- INSTRUCTIONS FOR THE TASK: The only thing to send back is the number of lines below that hold the string "structures".
(MATERIAL FOR THIS TASK Opens)
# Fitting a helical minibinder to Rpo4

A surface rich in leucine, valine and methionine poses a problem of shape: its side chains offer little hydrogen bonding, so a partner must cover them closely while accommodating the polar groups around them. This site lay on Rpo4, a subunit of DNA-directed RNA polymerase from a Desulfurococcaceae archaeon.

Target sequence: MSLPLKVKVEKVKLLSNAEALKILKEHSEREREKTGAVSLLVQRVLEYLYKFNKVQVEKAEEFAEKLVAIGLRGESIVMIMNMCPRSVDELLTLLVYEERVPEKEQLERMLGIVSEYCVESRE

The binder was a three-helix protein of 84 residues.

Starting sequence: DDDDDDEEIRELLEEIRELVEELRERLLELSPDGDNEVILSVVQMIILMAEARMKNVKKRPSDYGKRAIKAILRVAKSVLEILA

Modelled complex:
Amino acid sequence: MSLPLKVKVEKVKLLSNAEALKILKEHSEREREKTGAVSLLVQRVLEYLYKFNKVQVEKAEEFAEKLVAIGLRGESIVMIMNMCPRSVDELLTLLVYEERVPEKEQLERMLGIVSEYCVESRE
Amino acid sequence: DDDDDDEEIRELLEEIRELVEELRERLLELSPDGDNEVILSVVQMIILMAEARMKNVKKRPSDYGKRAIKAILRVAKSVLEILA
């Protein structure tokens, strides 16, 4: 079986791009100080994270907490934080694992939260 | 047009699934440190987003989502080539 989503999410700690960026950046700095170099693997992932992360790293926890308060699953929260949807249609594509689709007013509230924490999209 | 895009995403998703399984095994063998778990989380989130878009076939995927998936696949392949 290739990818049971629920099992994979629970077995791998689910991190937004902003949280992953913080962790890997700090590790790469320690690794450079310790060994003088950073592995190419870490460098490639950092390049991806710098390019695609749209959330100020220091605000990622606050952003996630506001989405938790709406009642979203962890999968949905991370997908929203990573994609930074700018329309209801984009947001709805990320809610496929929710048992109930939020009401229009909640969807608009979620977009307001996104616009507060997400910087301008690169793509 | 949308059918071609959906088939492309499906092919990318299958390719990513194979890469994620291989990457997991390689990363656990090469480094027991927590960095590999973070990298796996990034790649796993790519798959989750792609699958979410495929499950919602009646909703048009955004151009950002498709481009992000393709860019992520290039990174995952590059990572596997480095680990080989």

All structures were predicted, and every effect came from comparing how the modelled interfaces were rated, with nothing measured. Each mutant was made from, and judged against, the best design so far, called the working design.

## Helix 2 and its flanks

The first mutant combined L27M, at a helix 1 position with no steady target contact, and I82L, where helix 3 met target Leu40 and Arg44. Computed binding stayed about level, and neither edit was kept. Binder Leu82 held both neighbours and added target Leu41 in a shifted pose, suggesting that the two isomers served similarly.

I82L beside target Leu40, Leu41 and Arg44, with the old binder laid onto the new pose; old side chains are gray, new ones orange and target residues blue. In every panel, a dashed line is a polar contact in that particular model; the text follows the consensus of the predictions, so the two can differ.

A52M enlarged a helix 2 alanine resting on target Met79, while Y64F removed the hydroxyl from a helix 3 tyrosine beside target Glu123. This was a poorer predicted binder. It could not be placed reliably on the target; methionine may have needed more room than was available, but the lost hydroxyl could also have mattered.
(MATERIAL FOR THIS TASK Closes)
(MATERIAL FOR THIS TASK Opens)
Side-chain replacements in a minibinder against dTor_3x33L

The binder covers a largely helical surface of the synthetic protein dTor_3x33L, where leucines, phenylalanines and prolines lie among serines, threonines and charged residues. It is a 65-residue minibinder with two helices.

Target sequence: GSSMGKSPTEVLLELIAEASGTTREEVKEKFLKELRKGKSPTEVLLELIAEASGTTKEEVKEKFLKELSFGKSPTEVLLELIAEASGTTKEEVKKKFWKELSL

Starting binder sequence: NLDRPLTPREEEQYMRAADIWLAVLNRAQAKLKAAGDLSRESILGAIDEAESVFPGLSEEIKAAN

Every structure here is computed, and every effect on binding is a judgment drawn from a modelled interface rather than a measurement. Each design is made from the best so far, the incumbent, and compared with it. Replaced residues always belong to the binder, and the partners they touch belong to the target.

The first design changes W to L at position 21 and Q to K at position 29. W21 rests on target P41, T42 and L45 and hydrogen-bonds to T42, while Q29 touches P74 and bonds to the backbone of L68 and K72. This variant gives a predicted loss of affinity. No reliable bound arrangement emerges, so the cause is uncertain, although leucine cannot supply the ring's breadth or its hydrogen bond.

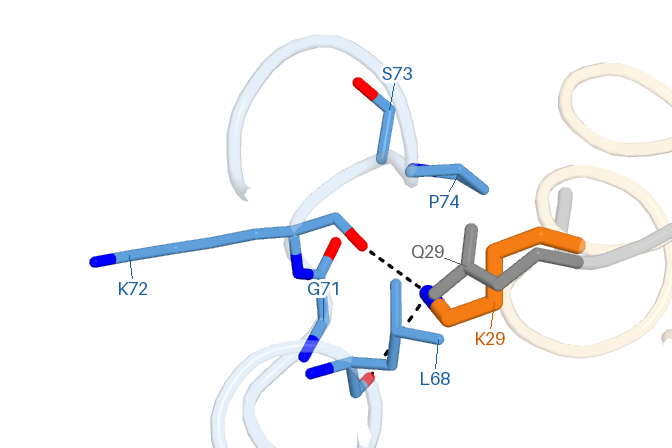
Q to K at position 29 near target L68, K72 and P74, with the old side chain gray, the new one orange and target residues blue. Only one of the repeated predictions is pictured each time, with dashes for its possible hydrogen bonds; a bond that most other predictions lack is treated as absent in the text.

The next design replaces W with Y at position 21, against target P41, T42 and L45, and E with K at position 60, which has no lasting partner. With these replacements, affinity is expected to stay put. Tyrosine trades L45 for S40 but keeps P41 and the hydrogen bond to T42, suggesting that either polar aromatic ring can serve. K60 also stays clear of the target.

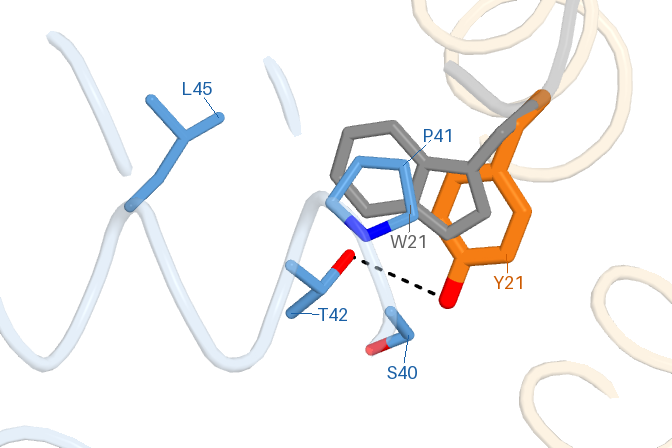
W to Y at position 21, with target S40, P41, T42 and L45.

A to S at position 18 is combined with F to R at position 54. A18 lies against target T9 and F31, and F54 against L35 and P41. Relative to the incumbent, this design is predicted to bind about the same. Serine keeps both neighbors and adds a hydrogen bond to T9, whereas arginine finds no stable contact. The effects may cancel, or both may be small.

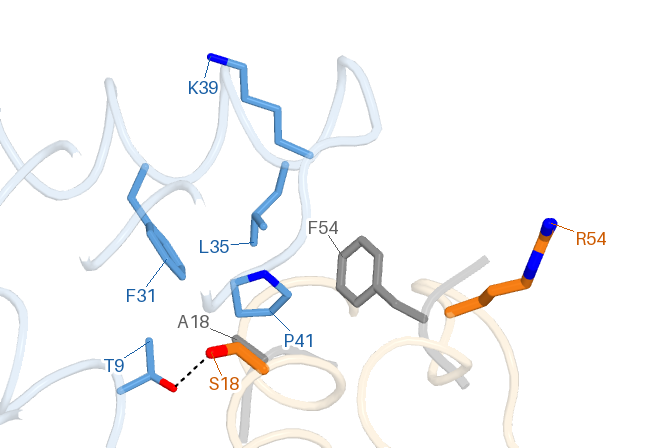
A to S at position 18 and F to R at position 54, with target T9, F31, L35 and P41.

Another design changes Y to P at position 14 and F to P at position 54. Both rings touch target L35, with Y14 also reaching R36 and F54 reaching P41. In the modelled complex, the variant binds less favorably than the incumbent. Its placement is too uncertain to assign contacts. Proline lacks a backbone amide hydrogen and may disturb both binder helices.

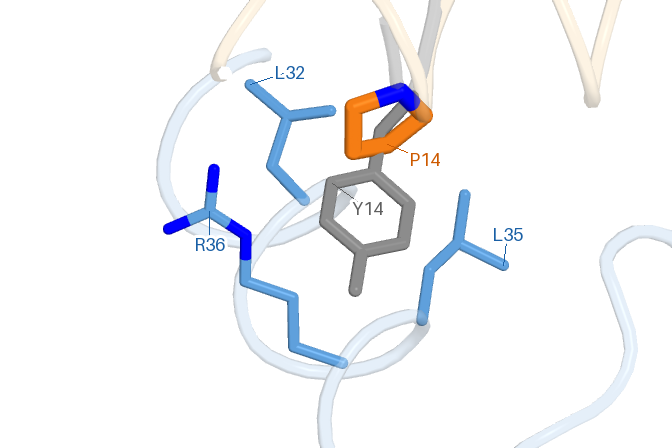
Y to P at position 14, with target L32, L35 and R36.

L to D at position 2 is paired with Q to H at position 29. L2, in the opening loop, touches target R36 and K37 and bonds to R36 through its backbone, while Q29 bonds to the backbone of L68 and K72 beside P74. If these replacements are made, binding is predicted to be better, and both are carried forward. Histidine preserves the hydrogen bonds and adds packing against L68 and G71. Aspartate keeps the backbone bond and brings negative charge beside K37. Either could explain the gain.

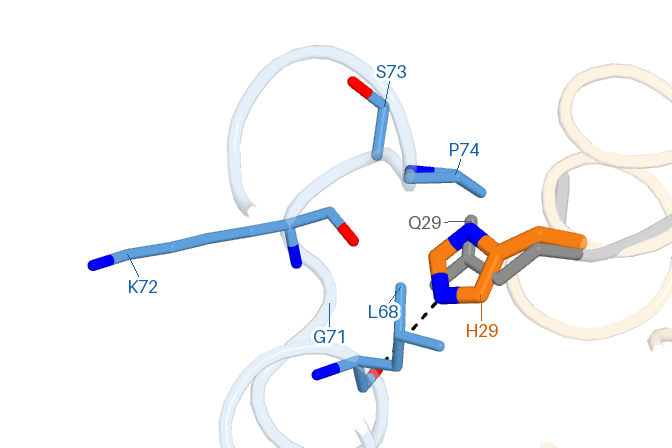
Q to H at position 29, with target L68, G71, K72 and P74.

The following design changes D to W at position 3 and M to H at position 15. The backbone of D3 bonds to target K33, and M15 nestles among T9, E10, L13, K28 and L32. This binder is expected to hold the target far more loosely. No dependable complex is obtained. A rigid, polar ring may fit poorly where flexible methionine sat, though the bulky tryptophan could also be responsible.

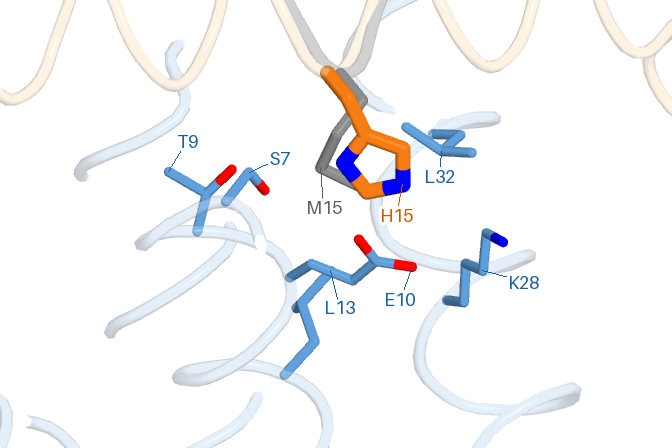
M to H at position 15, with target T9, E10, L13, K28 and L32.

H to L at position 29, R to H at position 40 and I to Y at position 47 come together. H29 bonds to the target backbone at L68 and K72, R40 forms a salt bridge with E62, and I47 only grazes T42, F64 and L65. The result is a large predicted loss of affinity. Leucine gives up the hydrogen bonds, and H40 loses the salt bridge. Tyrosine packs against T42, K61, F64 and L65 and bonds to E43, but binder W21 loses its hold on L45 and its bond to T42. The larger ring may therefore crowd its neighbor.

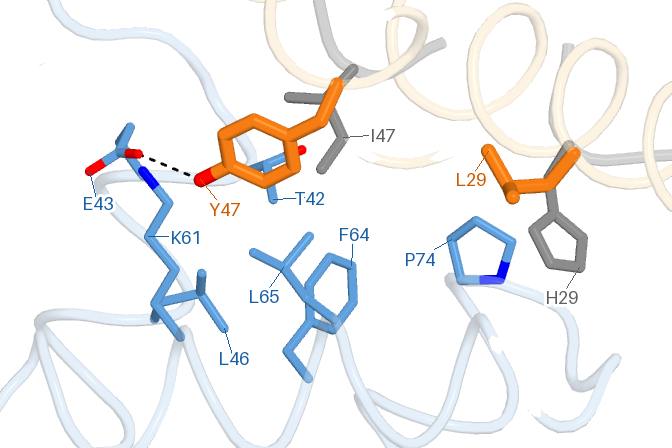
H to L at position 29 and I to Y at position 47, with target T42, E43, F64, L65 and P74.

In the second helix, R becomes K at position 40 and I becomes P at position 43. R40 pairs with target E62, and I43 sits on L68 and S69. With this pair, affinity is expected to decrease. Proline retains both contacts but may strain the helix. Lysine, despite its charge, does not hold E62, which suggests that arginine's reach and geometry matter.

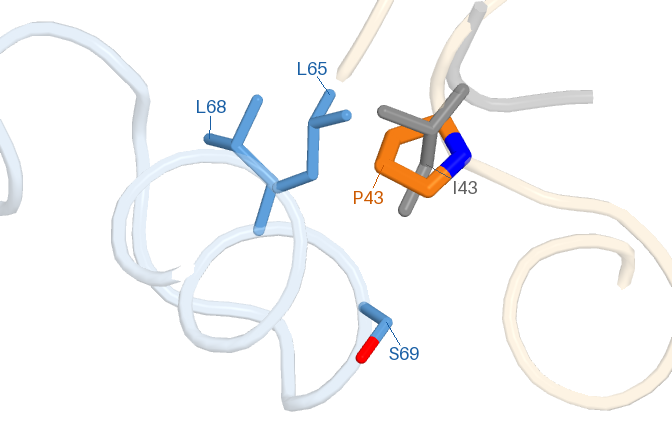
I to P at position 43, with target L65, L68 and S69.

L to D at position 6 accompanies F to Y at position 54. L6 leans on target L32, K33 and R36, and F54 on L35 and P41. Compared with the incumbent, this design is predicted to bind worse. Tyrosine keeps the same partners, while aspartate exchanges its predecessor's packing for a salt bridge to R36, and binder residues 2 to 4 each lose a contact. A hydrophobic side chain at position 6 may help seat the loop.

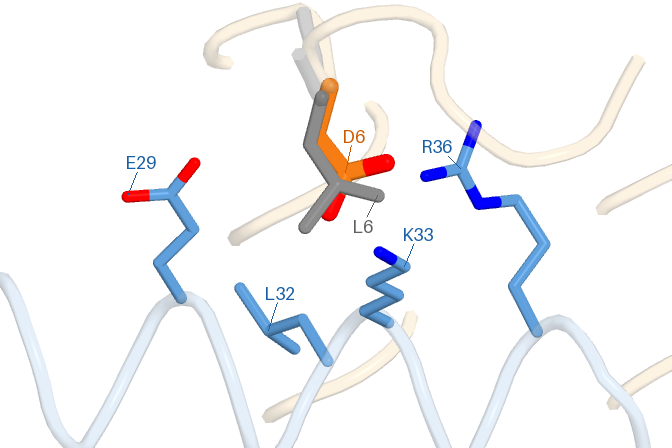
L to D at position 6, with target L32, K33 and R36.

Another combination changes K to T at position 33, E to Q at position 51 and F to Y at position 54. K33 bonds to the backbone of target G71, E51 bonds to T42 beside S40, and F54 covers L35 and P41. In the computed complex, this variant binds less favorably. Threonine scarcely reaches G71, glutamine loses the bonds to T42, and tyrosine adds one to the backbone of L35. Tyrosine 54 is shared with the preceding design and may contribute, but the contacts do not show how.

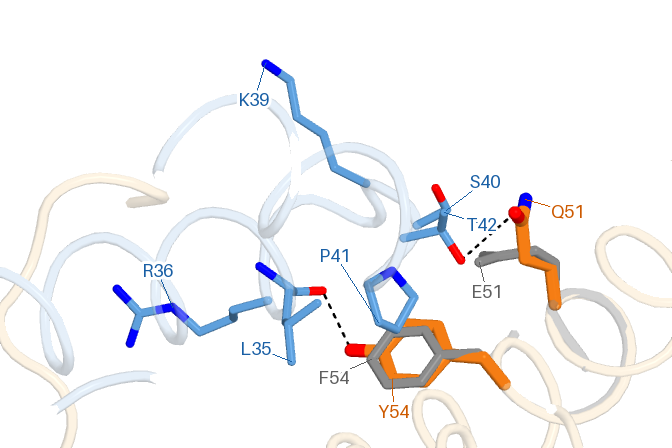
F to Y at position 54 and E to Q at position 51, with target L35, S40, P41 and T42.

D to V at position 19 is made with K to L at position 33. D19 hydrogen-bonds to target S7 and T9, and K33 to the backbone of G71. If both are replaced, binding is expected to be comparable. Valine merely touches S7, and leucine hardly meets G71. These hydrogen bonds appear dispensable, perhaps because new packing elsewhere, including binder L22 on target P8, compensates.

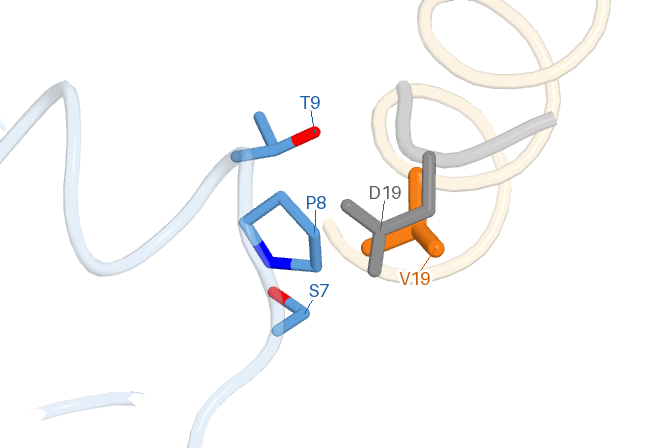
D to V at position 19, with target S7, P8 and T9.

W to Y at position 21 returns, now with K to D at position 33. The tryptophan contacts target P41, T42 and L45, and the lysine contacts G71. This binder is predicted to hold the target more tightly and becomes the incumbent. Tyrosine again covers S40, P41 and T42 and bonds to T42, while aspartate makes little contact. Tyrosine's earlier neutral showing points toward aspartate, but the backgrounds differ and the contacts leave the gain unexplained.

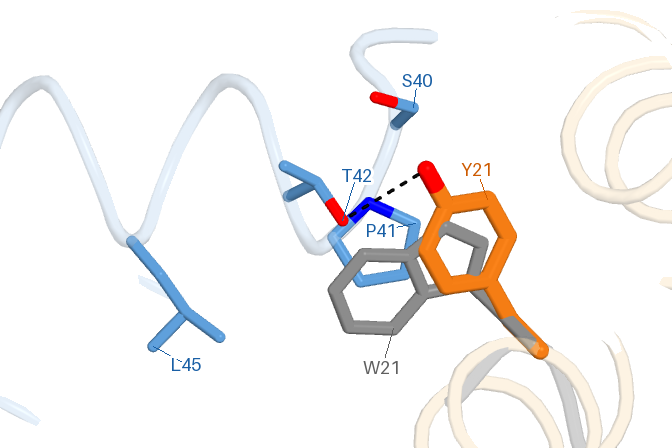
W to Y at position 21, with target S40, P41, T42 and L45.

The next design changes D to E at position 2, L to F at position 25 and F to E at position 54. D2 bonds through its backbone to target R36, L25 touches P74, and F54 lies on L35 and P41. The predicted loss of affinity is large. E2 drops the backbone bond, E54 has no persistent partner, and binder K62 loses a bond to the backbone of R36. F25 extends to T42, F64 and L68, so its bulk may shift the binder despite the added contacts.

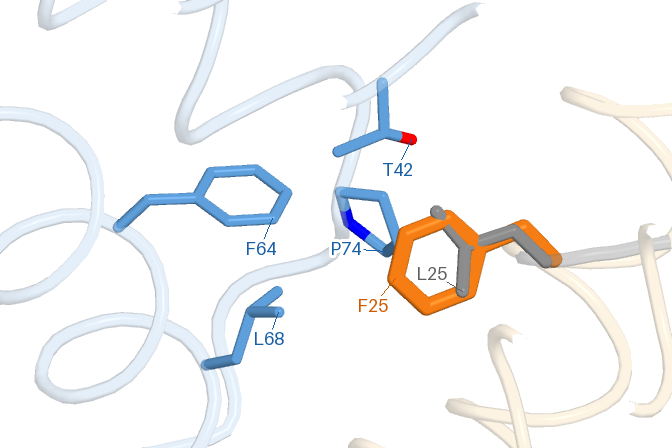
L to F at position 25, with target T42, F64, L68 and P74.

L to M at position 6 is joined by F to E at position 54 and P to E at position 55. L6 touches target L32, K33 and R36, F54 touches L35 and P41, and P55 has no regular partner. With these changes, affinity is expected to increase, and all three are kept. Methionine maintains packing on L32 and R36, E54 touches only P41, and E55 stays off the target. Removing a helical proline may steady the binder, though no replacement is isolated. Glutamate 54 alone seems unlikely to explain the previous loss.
(MATERIAL FOR THIS TASK Closes)
(MATERIAL FOR THIS TASK Opens)
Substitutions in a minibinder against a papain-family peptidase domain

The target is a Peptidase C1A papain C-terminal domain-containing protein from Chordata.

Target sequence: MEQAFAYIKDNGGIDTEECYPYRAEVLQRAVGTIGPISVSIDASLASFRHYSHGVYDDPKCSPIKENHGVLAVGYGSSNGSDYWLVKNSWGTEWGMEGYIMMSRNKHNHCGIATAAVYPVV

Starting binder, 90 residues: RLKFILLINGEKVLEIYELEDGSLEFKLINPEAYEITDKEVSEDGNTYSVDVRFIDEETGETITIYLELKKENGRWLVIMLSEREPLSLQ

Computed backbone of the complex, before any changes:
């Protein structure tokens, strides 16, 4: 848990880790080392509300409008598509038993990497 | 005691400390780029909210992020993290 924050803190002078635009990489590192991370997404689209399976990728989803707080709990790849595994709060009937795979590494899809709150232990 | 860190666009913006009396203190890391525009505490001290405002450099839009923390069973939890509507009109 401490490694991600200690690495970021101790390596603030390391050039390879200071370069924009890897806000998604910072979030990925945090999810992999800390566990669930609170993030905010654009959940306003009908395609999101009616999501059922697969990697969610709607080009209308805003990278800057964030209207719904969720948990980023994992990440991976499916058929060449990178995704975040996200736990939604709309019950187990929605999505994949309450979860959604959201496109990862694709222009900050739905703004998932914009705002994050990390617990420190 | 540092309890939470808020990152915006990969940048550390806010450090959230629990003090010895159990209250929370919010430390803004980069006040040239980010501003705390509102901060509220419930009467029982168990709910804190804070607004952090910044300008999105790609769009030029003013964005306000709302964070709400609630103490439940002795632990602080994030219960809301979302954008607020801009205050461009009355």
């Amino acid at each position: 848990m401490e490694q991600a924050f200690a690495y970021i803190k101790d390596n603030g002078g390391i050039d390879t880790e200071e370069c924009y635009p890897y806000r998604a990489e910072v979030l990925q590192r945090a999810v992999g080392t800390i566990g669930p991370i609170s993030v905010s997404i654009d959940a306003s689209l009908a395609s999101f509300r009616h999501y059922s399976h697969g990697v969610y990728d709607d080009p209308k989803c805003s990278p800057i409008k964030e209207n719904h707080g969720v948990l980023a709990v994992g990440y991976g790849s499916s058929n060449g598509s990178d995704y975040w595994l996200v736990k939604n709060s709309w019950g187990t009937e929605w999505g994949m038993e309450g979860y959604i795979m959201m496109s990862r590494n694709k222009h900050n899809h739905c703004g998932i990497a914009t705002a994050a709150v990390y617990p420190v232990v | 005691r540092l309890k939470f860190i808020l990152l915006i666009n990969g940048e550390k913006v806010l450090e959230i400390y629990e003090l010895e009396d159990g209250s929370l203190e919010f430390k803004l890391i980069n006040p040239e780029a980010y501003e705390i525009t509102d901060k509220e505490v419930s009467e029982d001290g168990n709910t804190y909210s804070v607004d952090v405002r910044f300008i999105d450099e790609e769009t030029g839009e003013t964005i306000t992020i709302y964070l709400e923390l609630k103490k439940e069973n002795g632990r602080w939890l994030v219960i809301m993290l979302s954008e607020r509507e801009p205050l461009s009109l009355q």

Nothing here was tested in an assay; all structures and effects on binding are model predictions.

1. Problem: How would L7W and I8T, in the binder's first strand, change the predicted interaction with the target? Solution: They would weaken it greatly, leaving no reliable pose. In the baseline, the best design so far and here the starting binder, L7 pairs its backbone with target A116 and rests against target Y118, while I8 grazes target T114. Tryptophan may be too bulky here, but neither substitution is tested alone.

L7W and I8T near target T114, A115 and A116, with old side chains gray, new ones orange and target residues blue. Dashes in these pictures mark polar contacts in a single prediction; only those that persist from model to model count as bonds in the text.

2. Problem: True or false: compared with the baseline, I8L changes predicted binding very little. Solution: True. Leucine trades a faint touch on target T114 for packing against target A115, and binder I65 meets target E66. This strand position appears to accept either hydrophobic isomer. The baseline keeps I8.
(MATERIAL FOR THIS TASK Closes)
- ANSWER TO THIS TASK: 2